In an interview for the t-online news site published on Saturday, Scholz also said that Western sanctions against Russia would remain in place until it reaches an agreement with Ukraine, adding: “Our goal is that this invasion fails”.

Meeting in Germany, the foreign ministers of the G7, the group of rich nations, have backed the idea of ​​giving Ukraine more aid and arms.

In their statement, the G7 ministers – from the United States, Japan, Germany, Britain, France, Italy and Canada – also pledged to “accelerate our efforts to reduce and end dependence on Russian energy supplies.”

Russian Foreign Minister Sergei Lavrov said on Saturday that Western sanctions amounted to a “total hybrid war” against Moscow and that it was difficult to predict how long it might last.

I LOVED THIS PLACE

As Russian and Ukrainian forces engaged in artillery duels near their common border north of Kharkiv on Saturday, Vera Kosolapenko, 67, cried as she stood in the still-smoldering ruins of her small home, hit by a Russian missile friday.
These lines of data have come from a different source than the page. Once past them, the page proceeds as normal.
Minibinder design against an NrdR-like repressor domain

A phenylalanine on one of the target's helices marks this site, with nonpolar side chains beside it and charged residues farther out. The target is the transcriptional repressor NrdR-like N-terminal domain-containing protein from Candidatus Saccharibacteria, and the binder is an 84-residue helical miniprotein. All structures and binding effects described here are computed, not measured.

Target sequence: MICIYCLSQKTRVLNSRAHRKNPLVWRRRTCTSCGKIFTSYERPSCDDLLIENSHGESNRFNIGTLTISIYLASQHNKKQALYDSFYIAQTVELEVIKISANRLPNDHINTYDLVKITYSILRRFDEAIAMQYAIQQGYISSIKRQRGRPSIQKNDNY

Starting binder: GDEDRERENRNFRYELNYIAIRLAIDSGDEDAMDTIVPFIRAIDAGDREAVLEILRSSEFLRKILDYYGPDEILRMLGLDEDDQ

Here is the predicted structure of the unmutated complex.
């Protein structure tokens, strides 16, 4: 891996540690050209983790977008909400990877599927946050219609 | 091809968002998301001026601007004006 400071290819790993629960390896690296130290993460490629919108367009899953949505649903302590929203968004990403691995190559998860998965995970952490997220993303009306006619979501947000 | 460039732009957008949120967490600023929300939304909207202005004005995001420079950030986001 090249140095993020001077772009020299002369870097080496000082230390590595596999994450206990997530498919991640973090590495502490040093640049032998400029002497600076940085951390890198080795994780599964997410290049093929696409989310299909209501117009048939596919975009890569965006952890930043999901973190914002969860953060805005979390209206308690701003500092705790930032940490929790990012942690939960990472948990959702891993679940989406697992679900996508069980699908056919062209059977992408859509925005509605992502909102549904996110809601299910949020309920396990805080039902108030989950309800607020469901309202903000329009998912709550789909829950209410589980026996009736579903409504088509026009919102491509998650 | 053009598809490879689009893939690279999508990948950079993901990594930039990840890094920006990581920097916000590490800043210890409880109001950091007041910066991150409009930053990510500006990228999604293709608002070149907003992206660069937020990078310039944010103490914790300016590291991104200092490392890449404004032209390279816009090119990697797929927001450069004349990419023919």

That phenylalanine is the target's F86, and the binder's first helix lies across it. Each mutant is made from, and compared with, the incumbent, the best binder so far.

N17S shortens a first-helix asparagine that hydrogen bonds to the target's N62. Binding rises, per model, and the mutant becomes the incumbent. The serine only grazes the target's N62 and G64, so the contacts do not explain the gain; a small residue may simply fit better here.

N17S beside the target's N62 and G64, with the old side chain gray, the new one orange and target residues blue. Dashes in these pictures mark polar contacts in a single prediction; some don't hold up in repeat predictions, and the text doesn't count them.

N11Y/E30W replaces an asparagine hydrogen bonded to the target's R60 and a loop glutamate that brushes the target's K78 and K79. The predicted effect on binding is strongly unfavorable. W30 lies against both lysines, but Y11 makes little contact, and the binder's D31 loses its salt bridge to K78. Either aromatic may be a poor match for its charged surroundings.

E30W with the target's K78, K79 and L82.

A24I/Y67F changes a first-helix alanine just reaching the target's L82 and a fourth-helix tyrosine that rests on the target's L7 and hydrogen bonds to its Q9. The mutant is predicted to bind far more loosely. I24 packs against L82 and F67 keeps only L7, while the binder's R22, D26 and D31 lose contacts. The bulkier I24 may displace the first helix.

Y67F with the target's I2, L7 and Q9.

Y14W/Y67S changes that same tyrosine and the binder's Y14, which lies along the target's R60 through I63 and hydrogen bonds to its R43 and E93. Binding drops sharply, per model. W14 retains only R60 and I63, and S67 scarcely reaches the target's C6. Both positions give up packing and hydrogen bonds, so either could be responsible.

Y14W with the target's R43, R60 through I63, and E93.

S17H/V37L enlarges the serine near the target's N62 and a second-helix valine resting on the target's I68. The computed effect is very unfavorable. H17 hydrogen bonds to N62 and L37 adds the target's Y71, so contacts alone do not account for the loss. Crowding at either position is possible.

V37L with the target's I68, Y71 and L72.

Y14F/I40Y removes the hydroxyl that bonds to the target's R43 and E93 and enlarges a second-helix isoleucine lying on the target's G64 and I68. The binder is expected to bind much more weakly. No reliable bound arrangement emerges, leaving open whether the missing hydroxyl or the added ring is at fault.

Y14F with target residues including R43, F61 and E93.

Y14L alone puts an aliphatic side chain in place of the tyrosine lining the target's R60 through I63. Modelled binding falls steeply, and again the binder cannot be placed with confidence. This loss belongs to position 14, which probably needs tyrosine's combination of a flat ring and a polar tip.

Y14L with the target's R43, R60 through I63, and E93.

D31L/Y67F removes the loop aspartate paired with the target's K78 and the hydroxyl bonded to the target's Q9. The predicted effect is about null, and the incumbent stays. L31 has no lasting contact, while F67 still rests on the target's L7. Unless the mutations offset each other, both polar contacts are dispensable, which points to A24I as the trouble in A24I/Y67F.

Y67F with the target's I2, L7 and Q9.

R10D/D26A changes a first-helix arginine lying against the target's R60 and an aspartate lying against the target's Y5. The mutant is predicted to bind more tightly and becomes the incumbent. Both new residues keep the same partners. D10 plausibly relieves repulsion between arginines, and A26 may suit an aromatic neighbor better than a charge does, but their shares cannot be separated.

“I don’t know how I’m going to rebuild this house,” she said as explosions echoed above her leafy village of Bezruky.

“I liked this place.”

In a speech delivered late in the night, the Ukrainian Zelenskiy addressed the fate of the people trapped on the Azovstal site.

“At the moment, very complex negotiations are underway on the next phase of the evacuation mission: the withdrawal of the seriously injured, of the doctors,” he said, adding that influential international intermediaries were taking part in the talks.

Russia, which initially insisted that the defenders of the sprawling Soviet-era bunkers under the steel mill surrender, has said little publicly about the talks.

In its latest bulletin, the Russian Defense Ministry said that its forces struck Ukrainian command posts, ammunition depots and other military equipment in several regions, including Donbas, killing at least 100 Ukrainian “nationalists”. .

Reuters could not independently verify this report.

Moscow has imposed a military-civilian administration in the Kherson region of southern Ukraine and plans to hold a referendum there on whether or not to join the Russian Federation, mirroring similar votes held in the adjacent Crime Peninsula in 2014 and in two regions of Donbas.

Russia would almost certainly manipulate the results of such a vote, the British defense minister said.

In a grim illustration of the war’s toll on Russia’s own forces, Reuters footage on Friday showed the bodies of Russian soldiers being brought to a marshalling yard outside kyiv and piled with hundreds of others onto a refrigerated train , pending the time when they can be sent back to their families.

“Most of them were brought from the Kyiv region, there are a few from the Chernihiv region and other regions as well,” Volodymyr Lyamzin, the civil-military liaison officer, told Reuters. in chief, while stretcher-bearers in white protective suits lifted body bags into the covered wagons.